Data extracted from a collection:

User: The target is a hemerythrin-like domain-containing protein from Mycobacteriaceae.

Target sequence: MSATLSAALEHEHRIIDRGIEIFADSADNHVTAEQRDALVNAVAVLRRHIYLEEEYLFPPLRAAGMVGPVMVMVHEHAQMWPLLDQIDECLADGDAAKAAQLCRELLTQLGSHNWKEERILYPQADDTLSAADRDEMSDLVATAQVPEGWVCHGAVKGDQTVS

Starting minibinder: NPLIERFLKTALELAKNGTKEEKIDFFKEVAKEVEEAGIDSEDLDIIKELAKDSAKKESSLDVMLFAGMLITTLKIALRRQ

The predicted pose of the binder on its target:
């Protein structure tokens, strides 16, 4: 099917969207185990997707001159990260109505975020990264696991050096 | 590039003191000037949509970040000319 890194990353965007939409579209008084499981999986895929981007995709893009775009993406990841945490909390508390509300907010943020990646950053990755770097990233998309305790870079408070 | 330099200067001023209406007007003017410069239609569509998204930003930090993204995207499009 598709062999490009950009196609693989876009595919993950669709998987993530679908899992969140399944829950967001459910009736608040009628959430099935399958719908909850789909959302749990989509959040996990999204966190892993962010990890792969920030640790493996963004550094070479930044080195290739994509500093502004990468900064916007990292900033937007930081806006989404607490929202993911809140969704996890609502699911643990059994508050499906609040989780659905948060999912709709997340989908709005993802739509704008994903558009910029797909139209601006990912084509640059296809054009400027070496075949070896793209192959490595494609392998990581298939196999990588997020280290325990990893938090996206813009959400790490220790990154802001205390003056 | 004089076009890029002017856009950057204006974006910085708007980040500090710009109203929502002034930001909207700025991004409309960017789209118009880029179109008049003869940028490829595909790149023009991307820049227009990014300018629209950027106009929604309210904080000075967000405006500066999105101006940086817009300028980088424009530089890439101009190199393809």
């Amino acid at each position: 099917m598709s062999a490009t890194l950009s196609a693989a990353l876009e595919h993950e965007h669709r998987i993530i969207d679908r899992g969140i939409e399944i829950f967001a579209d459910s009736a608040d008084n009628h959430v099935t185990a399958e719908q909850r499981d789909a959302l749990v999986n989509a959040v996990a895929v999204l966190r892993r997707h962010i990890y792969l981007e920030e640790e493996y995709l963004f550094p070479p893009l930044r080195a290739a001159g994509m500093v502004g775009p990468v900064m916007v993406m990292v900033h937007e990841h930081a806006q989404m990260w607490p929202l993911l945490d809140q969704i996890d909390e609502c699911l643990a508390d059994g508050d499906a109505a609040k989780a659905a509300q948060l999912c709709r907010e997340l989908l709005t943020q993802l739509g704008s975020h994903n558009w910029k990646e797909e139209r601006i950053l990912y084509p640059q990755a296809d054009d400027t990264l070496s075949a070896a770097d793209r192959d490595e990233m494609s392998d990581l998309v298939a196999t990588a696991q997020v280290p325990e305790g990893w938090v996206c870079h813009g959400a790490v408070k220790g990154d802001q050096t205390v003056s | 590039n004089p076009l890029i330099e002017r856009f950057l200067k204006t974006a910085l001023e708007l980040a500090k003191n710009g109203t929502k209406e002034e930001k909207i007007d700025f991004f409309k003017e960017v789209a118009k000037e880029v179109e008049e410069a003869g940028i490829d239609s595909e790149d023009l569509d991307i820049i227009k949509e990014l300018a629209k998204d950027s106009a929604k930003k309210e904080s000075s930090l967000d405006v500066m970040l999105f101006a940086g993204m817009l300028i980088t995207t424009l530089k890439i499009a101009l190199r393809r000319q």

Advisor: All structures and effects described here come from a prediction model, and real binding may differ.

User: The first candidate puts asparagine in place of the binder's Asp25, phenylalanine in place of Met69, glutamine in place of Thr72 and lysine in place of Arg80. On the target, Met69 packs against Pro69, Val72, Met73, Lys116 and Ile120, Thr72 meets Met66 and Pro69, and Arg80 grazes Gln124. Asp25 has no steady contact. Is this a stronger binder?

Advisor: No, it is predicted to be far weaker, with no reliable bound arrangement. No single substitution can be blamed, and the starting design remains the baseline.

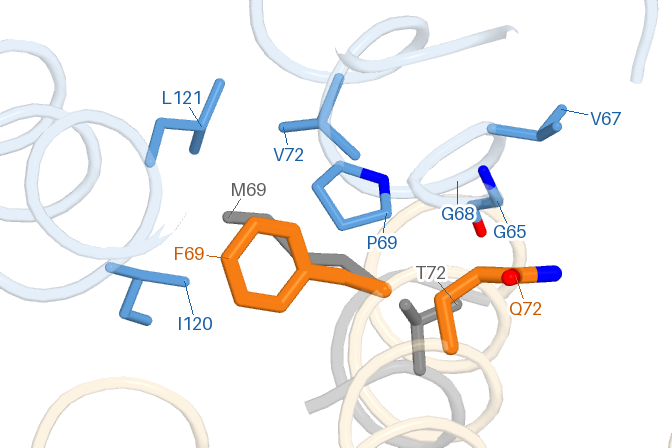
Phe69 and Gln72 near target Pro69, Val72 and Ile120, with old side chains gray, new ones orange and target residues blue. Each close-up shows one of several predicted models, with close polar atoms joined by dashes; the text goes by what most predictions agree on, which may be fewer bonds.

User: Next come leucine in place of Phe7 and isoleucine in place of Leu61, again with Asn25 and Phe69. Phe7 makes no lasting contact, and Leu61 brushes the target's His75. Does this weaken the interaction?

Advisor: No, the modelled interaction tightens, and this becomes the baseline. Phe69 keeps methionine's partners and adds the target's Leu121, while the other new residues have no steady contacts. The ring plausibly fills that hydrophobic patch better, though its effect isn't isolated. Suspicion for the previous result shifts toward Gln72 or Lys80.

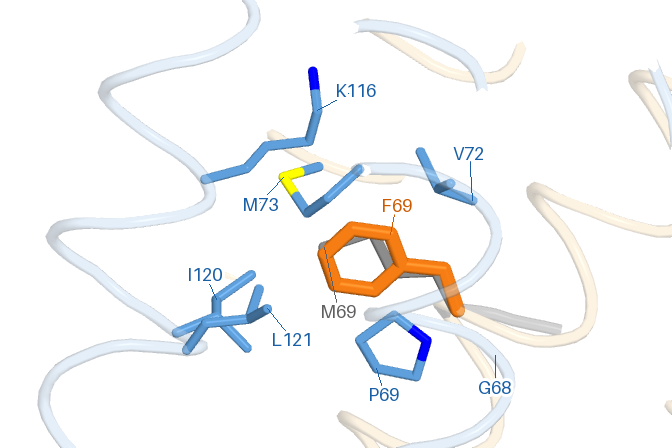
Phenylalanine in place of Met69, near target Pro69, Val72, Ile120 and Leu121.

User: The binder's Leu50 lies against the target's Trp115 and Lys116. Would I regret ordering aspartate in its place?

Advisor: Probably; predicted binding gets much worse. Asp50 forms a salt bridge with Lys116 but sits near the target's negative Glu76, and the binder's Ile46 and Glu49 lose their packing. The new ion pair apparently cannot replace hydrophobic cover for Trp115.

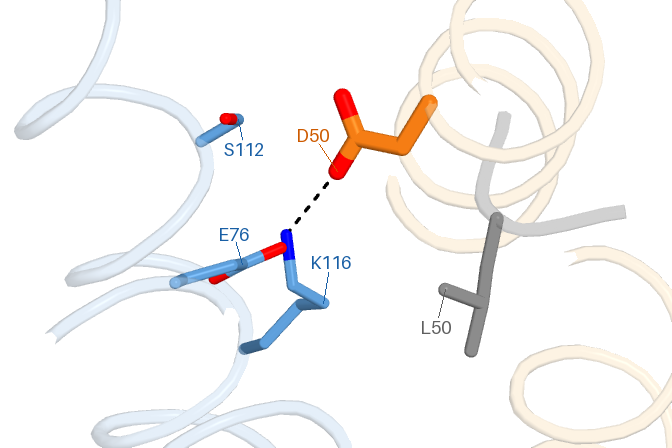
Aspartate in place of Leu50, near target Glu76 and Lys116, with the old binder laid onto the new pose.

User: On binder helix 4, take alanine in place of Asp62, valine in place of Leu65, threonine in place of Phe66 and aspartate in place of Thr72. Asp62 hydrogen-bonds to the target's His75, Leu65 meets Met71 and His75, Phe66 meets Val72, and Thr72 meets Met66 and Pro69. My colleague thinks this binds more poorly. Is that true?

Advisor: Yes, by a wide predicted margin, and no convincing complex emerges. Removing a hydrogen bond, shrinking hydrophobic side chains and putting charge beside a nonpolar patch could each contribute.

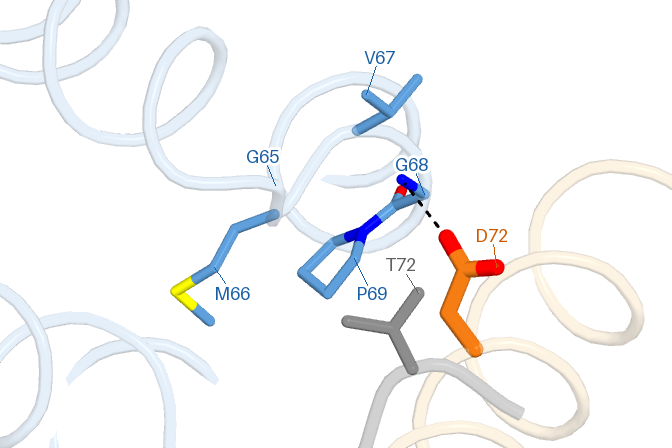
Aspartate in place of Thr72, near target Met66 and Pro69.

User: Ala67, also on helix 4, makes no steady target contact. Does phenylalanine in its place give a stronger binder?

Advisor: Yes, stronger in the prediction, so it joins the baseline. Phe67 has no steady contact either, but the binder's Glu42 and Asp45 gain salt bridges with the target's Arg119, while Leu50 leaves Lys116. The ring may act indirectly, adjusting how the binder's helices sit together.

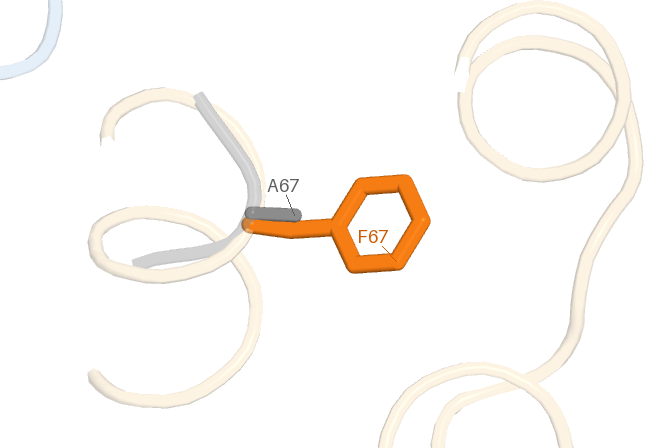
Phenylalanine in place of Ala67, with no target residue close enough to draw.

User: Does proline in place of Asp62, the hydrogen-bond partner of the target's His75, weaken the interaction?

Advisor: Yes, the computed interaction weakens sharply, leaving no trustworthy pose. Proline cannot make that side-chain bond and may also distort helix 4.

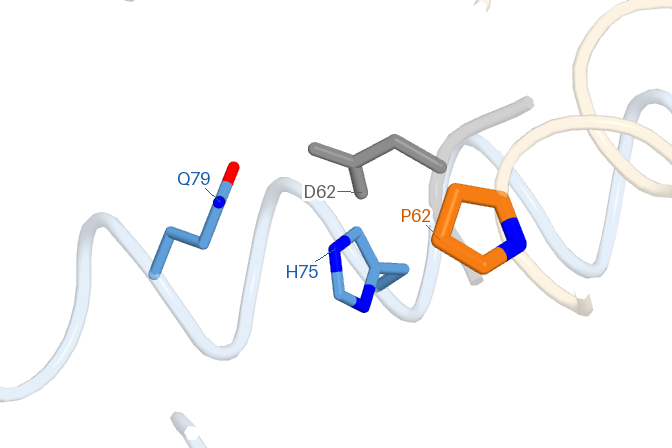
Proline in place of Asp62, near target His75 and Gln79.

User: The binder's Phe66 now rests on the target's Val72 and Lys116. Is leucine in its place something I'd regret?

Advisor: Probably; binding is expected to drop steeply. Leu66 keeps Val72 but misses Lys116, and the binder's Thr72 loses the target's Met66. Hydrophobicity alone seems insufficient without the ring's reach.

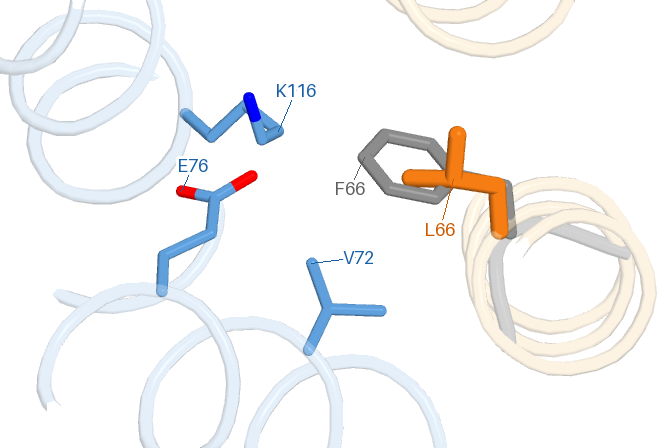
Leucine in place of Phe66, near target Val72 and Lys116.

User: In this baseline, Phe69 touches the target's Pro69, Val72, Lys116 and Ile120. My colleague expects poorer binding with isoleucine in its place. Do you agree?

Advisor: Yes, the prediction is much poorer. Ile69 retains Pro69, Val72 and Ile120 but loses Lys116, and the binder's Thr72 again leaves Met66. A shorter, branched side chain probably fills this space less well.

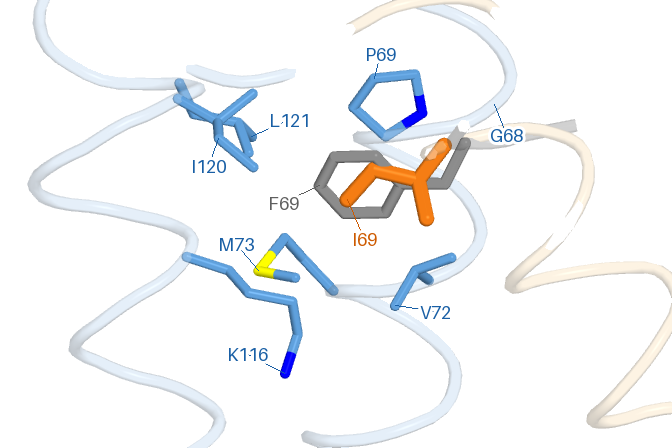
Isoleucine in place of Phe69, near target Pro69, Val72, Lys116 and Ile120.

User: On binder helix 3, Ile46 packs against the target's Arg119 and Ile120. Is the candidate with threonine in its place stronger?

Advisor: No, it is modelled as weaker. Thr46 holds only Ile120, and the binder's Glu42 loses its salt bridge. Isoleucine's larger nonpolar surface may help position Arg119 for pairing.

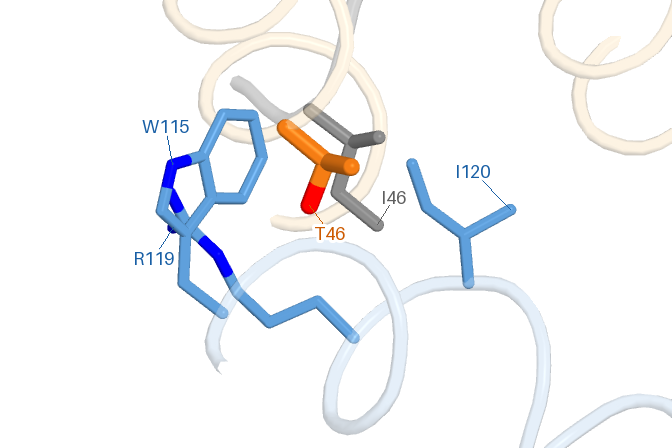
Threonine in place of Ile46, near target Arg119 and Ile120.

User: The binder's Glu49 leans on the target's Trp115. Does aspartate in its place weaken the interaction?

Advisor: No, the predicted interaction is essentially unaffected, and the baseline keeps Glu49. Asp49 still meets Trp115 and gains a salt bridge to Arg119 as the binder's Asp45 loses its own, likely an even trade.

EXERCISE OBJECTIVE: Show every line above where "baseline" is found.

WRITTEN REPLY:
Advisor: No, it is predicted to be far weaker, with no reliable bound arrangement. No single substitution can be blamed, and the starting design remains the baseline.
Advisor: No, the modelled interaction tightens, and this becomes the baseline. Phe69 keeps methionine's partners and adds the target's Leu121, while the other new residues have no steady contacts. The ring plausibly fills that hydrophobic patch better, though its effect isn't isolated. Suspicion for the previous result shifts toward Gln72 or Lys80.
Advisor: Yes, stronger in the prediction, so it joins the baseline. Phe67 has no steady contact either, but the binder's Glu42 and Asp45 gain salt bridges with the target's Arg119, while Leu50 leaves Lys116. The ring may act indirectly, adjusting how the binder's helices sit together.
User: In this baseline, Phe69 touches the target's Pro69, Val72, Lys116 and Ile120. My colleague expects poorer binding with isoleucine in its place. Do you agree?
Advisor: No, the predicted interaction is essentially unaffected, and the baseline keeps Glu49. Asp49 still meets Trp115 and gains a salt bridge to Arg119 as the binder's Asp45 loses its own, likely an even trade.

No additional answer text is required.